# WHAT THIS TASK INVOLVES
Only the lines from the one containing "VH Ile51Leu beside target residue Tyr65." to the end of the records belong in the copy. Reproduce them word for word and drop the pictures.

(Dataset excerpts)
########################################
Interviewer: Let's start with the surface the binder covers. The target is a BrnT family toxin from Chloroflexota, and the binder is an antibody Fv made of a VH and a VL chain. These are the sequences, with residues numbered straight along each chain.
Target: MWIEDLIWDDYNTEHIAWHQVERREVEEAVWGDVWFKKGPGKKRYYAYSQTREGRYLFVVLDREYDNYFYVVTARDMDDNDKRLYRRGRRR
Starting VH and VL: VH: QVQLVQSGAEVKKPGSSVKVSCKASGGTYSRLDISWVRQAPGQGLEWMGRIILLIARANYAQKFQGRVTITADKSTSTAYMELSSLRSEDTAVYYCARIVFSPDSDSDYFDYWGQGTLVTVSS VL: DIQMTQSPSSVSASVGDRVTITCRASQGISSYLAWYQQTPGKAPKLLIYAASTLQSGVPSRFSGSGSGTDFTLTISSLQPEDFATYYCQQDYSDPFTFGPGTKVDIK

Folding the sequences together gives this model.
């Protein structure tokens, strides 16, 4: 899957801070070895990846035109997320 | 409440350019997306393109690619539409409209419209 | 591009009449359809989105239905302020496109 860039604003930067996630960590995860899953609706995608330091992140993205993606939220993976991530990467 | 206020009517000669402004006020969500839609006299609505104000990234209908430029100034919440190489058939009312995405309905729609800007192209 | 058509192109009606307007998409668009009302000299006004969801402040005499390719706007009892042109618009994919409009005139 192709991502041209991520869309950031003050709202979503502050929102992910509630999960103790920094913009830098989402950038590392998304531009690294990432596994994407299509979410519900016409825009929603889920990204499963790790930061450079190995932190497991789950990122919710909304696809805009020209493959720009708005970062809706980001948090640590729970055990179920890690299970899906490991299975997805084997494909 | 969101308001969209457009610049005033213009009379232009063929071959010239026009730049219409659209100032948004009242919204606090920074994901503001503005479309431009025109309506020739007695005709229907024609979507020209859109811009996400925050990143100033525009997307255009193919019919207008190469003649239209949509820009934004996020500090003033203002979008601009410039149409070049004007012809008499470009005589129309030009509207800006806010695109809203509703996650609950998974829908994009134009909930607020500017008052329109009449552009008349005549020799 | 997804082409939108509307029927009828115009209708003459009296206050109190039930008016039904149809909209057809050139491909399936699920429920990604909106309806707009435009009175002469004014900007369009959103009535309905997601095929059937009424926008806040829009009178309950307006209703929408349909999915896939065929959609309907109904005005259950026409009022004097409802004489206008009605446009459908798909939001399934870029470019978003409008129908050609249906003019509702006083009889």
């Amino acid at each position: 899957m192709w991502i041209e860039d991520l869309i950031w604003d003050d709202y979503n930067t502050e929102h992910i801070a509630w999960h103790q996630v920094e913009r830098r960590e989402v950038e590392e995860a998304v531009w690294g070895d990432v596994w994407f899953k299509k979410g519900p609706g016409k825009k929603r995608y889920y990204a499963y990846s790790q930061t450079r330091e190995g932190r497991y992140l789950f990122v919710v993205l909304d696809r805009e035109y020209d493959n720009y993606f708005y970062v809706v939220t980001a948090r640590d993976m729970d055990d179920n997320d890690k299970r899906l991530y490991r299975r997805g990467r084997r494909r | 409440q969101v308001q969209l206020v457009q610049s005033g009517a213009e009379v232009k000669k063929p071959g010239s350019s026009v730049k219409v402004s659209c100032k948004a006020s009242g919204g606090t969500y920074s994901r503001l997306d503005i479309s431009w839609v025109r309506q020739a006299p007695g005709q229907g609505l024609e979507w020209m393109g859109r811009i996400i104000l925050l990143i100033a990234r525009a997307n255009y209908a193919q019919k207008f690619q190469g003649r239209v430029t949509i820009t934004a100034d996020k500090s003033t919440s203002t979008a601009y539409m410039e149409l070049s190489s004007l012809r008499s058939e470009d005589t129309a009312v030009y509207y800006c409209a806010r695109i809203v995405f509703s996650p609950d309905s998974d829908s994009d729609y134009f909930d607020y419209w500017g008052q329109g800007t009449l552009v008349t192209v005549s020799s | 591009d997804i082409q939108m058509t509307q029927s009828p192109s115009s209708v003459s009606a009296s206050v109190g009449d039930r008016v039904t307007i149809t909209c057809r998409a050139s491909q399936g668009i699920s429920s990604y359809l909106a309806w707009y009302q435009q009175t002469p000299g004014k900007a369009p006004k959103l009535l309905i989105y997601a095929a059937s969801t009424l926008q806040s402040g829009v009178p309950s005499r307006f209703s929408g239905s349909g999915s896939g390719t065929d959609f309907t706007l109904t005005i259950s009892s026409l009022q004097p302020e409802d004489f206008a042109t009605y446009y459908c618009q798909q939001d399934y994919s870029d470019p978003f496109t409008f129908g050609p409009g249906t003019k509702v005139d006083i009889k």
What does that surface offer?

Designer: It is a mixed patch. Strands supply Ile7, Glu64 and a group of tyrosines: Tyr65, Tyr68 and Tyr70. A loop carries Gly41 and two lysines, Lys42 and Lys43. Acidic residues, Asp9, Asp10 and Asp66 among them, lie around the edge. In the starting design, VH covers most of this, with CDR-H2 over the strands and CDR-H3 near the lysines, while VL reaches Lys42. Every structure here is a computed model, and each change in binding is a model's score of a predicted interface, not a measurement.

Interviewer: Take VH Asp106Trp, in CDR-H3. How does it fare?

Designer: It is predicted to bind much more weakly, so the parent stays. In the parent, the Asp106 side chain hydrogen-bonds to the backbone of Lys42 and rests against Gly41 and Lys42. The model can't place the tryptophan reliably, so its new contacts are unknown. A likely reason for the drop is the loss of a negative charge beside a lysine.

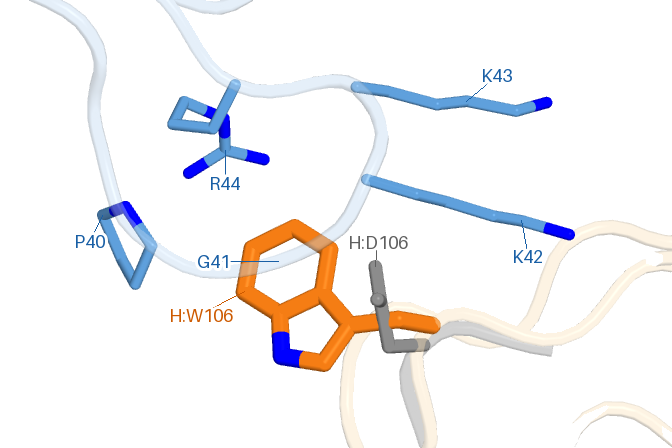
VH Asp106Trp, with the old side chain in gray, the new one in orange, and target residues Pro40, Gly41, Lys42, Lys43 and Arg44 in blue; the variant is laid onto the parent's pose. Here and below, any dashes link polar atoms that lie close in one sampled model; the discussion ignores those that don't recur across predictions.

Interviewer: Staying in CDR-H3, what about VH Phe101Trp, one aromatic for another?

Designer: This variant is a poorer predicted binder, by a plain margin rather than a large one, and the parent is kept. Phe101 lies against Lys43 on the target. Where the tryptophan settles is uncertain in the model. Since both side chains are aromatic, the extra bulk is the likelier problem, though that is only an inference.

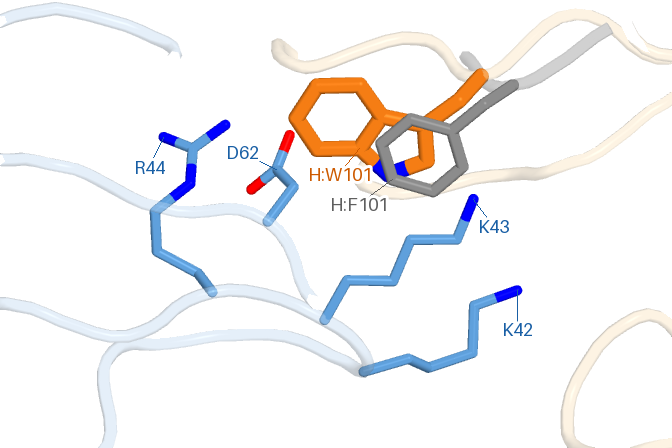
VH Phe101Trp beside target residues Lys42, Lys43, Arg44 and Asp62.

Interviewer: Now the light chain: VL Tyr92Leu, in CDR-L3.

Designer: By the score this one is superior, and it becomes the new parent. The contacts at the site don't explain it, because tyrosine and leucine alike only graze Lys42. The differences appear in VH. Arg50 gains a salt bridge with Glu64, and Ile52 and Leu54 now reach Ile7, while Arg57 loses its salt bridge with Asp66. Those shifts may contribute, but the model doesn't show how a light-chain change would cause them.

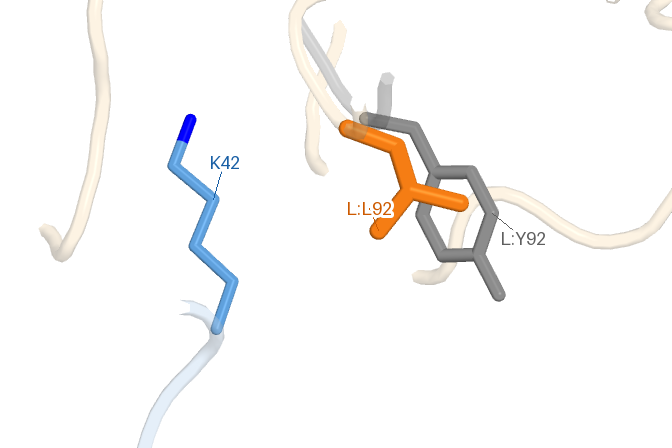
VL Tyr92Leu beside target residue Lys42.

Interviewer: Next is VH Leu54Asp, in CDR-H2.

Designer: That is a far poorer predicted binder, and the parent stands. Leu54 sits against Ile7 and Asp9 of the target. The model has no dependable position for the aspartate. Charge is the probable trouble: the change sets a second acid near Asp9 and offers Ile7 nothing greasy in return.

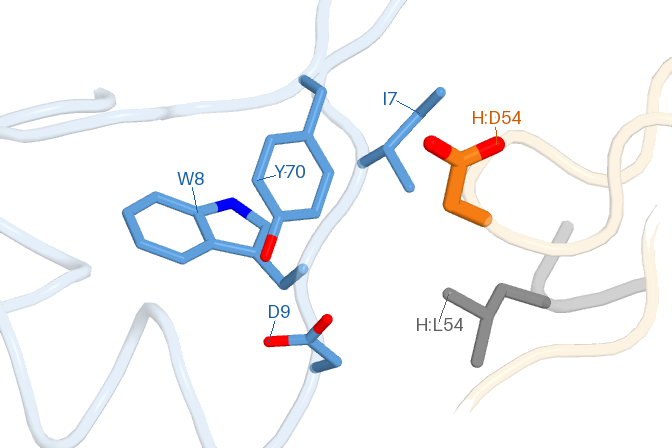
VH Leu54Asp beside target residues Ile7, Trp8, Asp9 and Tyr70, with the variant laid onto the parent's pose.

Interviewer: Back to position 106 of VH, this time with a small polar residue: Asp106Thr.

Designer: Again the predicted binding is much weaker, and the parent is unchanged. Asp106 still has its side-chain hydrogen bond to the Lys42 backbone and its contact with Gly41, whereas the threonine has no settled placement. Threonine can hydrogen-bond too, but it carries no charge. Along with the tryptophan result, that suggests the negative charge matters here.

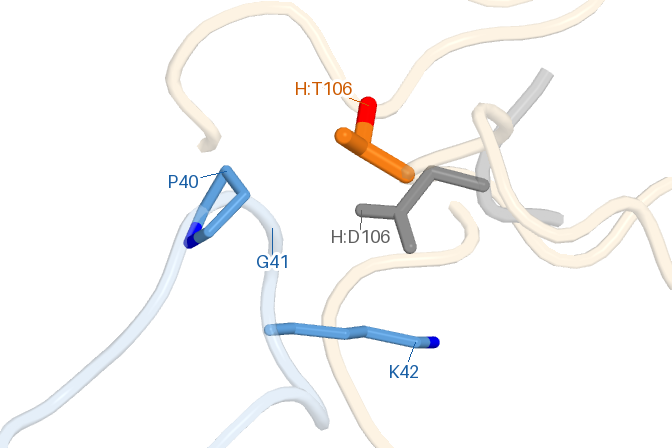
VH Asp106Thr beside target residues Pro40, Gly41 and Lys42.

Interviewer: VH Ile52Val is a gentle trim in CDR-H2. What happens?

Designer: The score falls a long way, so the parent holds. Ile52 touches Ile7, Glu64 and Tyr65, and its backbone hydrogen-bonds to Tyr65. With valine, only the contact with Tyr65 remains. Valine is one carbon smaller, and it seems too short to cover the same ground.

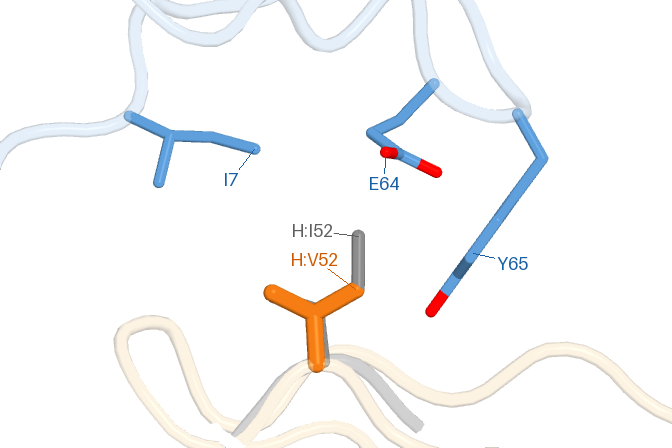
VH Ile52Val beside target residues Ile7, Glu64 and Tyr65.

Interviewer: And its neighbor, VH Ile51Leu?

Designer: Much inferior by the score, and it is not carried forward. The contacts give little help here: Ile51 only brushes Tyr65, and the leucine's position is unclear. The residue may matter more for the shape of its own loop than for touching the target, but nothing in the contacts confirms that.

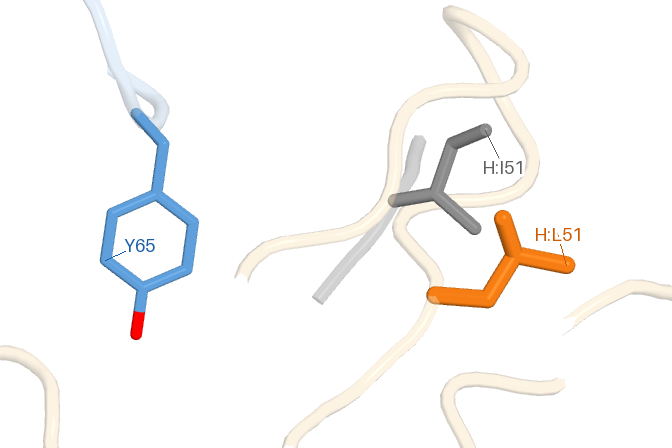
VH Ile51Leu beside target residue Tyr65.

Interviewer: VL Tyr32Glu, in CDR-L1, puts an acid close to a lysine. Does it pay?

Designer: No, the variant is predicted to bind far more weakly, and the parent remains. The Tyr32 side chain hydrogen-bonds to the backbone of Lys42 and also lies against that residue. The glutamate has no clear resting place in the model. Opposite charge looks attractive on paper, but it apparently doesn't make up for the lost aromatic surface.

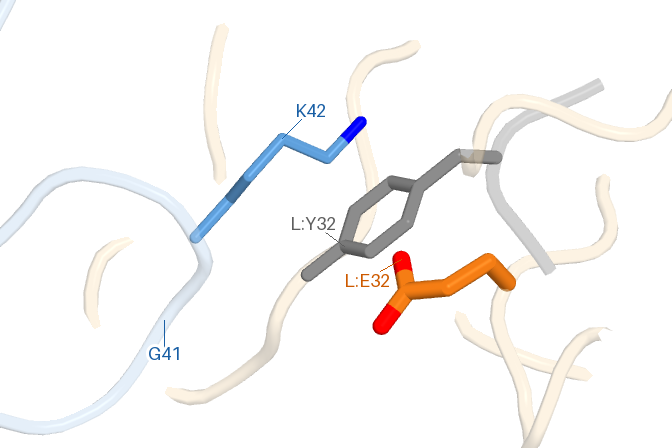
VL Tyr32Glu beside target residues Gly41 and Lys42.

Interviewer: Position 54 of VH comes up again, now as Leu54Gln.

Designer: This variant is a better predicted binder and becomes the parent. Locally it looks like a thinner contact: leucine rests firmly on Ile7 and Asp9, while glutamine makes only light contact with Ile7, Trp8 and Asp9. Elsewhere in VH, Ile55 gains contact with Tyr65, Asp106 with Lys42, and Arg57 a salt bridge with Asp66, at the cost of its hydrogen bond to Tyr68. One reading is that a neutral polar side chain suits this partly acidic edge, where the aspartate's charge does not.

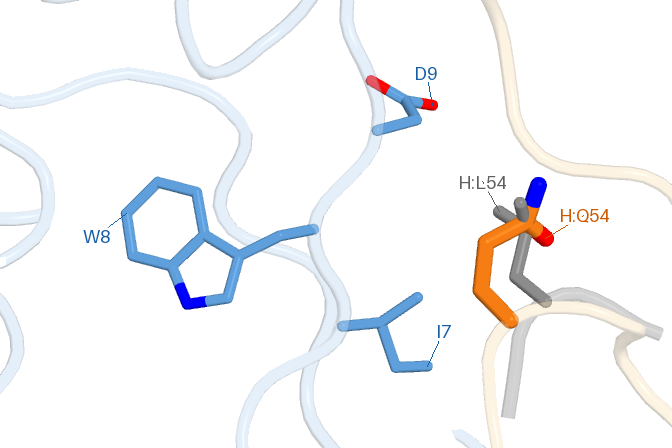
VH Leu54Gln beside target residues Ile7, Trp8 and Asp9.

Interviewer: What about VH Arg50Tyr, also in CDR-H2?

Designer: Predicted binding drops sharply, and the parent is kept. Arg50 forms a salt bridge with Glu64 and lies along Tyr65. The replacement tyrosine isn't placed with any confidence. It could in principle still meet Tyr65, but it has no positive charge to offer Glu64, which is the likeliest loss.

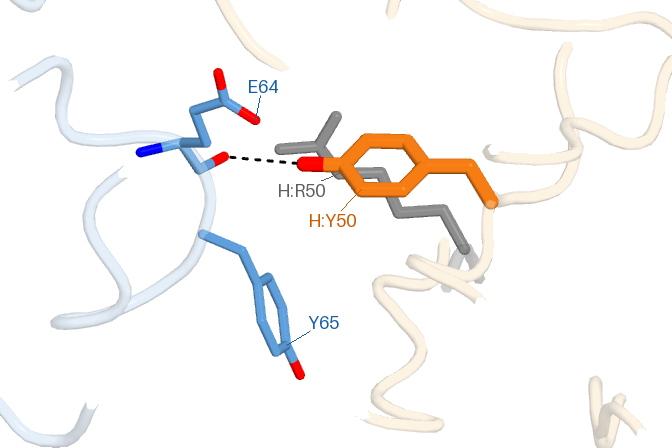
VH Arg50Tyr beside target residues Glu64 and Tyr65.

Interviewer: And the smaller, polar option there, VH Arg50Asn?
########################################
# TASK OUTPUT
VH Ile51Leu beside target residue Tyr65.

Interviewer: VL Tyr32Glu, in CDR-L1, puts an acid close to a lysine. Does it pay?

Designer: No, the variant is predicted to bind far more weakly, and the parent remains. The Tyr32 side chain hydrogen-bonds to the backbone of Lys42 and also lies against that residue. The glutamate has no clear resting place in the model. Opposite charge looks attractive on paper, but it apparently doesn't make up for the lost aromatic surface.

VL Tyr32Glu beside target residues Gly41 and Lys42.

Interviewer: Position 54 of VH comes up again, now as Leu54Gln.

Designer: This variant is a better predicted binder and becomes the parent. Locally it looks like a thinner contact: leucine rests firmly on Ile7 and Asp9, while glutamine makes only light contact with Ile7, Trp8 and Asp9. Elsewhere in VH, Ile55 gains contact with Tyr65, Asp106 with Lys42, and Arg57 a salt bridge with Asp66, at the cost of its hydrogen bond to Tyr68. One reading is that a neutral polar side chain suits this partly acidic edge, where the aspartate's charge does not.

VH Leu54Gln beside target residues Ile7, Trp8 and Asp9.

Interviewer: What about VH Arg50Tyr, also in CDR-H2?

Designer: Predicted binding drops sharply, and the parent is kept. Arg50 forms a salt bridge with Glu64 and lies along Tyr65. The replacement tyrosine isn't placed with any confidence. It could in principle still meet Tyr65, but it has no positive charge to offer Glu64, which is the likeliest loss.

VH Arg50Tyr beside target residues Glu64 and Tyr65.

Interviewer: And the smaller, polar option there, VH Arg50Asn?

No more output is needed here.